TASK ITEM | Search the listing below for the word "predicted" and copy each line where it appears.

################

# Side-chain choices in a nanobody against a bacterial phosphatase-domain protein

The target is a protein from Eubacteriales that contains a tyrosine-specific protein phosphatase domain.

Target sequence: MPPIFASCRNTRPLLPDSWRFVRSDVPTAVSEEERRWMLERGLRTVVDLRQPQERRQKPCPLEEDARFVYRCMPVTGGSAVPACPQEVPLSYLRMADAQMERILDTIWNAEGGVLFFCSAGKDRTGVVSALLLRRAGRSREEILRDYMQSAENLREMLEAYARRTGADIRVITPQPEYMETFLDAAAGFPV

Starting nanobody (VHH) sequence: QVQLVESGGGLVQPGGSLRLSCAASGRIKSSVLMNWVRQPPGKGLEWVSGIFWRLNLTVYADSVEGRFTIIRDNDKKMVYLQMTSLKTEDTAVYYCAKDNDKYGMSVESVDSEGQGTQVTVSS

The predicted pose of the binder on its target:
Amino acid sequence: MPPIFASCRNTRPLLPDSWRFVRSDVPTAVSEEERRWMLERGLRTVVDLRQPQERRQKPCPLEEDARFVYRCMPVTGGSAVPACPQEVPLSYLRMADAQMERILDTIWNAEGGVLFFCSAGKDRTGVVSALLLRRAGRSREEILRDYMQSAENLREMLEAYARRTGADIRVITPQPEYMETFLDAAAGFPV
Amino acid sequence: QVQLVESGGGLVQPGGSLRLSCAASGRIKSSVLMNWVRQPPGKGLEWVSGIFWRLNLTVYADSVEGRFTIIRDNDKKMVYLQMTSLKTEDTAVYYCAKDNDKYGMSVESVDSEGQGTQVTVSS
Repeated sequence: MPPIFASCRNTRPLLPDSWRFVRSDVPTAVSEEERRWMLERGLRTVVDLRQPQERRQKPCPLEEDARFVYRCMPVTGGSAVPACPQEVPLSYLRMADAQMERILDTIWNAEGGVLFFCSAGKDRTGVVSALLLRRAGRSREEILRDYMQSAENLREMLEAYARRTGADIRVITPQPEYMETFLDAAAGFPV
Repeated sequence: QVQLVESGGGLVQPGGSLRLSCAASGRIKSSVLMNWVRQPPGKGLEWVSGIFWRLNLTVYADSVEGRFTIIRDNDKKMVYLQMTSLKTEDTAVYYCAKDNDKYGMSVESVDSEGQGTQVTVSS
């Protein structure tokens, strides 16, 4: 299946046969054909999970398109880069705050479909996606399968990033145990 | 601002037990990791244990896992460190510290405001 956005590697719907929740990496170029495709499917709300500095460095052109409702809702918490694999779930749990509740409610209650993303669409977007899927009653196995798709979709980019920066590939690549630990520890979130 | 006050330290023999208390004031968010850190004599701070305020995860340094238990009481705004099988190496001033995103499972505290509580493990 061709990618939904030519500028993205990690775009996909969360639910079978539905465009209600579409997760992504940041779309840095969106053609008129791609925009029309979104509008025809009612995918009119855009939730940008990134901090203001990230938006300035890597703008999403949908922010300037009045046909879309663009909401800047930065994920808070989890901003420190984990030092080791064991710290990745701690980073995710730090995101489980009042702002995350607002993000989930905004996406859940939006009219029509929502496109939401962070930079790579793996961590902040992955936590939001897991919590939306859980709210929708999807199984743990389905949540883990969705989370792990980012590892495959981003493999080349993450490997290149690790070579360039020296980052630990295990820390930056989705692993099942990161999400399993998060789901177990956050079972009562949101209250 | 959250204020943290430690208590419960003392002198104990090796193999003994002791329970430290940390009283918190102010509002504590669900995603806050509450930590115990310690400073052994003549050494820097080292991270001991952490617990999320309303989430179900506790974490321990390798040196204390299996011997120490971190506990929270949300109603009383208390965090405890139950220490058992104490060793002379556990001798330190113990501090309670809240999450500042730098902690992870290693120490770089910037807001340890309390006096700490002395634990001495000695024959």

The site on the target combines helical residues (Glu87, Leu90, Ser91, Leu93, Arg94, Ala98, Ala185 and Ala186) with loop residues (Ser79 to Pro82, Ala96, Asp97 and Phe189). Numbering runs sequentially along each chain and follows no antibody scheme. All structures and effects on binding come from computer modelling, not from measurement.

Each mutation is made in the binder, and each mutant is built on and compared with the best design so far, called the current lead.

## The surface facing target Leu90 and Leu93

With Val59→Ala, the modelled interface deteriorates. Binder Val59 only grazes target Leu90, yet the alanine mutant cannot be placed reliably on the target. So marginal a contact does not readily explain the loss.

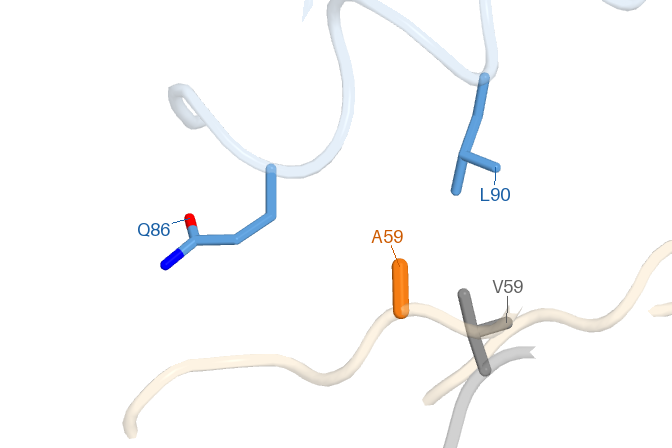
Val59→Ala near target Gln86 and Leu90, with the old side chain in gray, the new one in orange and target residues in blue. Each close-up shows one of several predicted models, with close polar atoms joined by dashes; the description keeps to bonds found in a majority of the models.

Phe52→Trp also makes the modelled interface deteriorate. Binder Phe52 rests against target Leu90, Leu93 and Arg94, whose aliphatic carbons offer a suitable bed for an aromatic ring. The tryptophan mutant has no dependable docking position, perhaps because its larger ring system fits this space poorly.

################

WRITTEN RESPONSE |
The predicted pose of the binder on its target:
Val59→Ala near target Gln86 and Leu90, with the old side chain in gray, the new one in orange and target residues in blue. Each close-up shows one of several predicted models, with close polar atoms joined by dashes; the description keeps to bonds found in a majority of the models.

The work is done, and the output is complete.